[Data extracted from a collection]
= = = = = = =

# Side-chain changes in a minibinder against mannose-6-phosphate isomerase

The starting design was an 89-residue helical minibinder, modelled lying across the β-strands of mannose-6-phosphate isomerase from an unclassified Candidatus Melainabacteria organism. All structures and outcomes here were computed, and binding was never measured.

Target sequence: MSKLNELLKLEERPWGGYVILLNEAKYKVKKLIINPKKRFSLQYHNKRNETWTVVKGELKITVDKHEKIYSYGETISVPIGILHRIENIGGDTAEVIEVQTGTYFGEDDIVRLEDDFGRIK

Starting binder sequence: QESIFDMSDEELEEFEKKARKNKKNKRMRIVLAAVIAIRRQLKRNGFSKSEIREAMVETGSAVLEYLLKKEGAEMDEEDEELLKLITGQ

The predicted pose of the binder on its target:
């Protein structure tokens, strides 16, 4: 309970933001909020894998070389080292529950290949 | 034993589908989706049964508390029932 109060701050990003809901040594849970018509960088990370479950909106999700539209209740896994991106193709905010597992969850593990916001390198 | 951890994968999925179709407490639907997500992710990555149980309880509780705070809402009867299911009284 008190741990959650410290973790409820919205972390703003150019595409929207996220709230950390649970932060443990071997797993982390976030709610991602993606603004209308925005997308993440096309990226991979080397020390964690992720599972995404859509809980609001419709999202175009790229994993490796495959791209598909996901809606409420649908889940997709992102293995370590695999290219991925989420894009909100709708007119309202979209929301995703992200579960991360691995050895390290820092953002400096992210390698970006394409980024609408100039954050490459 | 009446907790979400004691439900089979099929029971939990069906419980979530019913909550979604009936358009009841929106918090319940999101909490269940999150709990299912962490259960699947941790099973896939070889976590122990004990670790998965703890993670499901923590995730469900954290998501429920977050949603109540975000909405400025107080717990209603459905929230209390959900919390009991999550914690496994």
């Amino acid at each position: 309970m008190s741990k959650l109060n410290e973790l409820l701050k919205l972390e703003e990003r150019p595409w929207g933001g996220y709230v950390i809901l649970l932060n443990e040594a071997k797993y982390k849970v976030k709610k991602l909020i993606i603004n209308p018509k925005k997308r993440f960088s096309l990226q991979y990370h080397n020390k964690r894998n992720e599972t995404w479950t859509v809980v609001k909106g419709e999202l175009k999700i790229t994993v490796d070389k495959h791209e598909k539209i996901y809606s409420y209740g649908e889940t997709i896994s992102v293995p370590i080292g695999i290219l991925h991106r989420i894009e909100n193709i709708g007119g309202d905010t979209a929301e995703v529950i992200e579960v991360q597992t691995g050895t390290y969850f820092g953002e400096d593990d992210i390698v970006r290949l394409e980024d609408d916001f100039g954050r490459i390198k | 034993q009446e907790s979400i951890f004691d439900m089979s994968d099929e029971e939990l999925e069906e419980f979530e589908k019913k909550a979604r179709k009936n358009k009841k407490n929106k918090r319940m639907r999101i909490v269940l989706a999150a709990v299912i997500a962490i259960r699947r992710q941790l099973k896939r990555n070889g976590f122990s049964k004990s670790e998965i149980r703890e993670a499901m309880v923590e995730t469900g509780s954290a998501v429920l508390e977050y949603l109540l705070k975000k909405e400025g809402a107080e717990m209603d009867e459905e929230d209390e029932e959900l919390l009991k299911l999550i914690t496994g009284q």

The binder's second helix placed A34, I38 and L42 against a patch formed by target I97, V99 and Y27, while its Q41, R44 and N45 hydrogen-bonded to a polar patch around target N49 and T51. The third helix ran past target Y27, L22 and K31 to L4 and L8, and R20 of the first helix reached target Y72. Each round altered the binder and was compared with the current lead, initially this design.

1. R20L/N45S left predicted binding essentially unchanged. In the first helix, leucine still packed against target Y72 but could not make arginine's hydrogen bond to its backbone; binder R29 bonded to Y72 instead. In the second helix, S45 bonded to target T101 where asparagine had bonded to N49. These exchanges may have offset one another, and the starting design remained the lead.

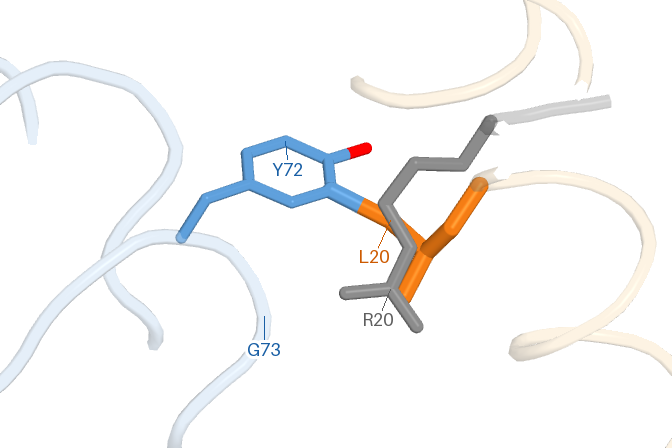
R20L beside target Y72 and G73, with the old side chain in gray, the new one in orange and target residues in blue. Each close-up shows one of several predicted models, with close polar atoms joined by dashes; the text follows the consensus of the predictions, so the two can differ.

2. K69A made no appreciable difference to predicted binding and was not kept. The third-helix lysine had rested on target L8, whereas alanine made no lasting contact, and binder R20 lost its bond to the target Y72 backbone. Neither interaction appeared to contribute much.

= = = = = = =

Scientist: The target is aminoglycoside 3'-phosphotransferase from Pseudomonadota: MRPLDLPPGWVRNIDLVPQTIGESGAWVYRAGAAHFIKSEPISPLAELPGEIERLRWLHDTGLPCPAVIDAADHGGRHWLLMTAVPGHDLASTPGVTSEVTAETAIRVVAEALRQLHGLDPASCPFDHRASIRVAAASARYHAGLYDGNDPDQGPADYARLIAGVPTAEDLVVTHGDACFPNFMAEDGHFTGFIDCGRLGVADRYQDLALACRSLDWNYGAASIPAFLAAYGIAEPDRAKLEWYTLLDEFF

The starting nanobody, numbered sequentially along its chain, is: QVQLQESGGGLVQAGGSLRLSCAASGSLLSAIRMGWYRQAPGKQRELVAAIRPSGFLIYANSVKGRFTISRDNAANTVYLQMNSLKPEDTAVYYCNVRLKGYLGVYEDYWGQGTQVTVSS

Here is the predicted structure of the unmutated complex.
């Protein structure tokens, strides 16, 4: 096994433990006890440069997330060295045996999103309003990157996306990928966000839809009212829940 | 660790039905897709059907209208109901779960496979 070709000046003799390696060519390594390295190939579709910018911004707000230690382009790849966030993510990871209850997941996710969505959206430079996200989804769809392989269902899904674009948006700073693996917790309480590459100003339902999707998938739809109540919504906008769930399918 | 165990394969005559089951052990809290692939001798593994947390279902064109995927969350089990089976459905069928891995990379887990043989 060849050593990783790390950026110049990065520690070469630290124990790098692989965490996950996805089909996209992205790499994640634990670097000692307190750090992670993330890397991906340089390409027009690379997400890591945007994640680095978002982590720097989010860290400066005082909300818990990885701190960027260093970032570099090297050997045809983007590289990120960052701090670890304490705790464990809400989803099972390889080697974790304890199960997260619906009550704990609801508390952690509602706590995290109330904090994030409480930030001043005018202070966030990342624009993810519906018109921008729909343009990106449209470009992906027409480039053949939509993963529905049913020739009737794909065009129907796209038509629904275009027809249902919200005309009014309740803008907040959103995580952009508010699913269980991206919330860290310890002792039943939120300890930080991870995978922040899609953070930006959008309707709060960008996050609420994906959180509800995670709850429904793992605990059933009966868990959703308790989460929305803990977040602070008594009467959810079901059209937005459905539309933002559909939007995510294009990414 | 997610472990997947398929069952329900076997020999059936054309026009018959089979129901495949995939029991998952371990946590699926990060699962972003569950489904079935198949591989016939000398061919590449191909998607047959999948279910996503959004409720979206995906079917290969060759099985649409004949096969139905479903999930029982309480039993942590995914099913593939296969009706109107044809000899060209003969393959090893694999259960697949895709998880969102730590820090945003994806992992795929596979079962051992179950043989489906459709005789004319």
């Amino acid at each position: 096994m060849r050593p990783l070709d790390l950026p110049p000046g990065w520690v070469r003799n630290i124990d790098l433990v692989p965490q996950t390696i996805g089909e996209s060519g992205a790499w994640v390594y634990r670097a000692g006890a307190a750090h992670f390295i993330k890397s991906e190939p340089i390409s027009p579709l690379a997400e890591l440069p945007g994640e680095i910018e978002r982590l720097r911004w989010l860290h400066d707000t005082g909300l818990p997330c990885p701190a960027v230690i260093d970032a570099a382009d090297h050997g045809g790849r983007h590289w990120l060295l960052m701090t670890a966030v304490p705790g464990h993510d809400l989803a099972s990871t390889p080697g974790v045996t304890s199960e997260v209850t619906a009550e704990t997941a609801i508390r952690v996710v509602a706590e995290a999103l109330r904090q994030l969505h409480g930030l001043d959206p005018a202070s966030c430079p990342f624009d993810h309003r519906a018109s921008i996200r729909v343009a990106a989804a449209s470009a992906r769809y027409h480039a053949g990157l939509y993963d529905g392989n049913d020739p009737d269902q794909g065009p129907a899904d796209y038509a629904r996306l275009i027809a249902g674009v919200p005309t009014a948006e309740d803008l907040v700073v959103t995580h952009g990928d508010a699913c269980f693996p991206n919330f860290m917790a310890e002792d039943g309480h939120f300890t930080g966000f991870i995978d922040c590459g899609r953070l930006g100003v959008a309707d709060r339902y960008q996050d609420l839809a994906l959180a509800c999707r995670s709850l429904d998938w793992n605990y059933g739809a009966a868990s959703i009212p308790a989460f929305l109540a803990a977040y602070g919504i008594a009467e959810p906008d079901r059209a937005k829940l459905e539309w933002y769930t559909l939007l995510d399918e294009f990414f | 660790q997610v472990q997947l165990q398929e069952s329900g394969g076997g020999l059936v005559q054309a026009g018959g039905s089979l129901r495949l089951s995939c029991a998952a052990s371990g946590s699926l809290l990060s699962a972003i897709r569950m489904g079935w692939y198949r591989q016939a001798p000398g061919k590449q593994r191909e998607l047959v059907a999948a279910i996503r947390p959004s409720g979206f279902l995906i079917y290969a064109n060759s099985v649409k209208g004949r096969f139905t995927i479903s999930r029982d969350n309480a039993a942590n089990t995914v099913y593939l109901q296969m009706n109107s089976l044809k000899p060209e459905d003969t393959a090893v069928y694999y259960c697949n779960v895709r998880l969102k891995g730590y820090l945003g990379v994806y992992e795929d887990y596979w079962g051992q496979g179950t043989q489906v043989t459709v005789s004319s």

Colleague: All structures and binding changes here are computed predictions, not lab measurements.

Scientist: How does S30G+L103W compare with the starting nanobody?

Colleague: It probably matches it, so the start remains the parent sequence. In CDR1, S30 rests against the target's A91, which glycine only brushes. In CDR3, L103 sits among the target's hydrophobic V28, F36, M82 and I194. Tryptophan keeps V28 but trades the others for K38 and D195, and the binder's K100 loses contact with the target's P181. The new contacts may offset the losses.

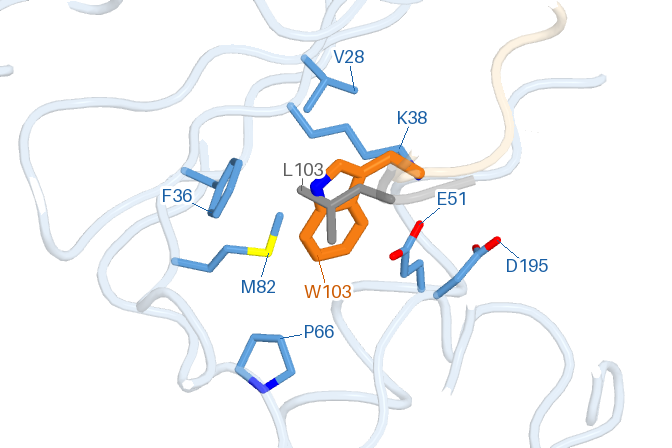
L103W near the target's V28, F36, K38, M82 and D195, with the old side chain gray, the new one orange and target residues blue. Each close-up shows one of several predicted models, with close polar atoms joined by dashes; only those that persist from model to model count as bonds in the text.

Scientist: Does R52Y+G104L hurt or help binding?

= = = = = = =

● **WHAT THE TASK REQUIRES**: Using the data above, print exactly the lines from the line that contains "# Side-chain changes" through the line that contains "The predicted pose", with both included.

● **RESPONSE TO THE TASK**:
# Side-chain changes in a minibinder against mannose-6-phosphate isomerase

The starting design was an 89-residue helical minibinder, modelled lying across the β-strands of mannose-6-phosphate isomerase from an unclassified Candidatus Melainabacteria organism. All structures and outcomes here were computed, and binding was never measured.

Target sequence: MSKLNELLKLEERPWGGYVILLNEAKYKVKKLIINPKKRFSLQYHNKRNETWTVVKGELKITVDKHEKIYSYGETISVPIGILHRIENIGGDTAEVIEVQTGTYFGEDDIVRLEDDFGRIK

Starting binder sequence: QESIFDMSDEELEEFEKKARKNKKNKRMRIVLAAVIAIRRQLKRNGFSKSEIREAMVETGSAVLEYLLKKEGAEMDEEDEELLKLITGQ

The predicted pose of the binder on its target:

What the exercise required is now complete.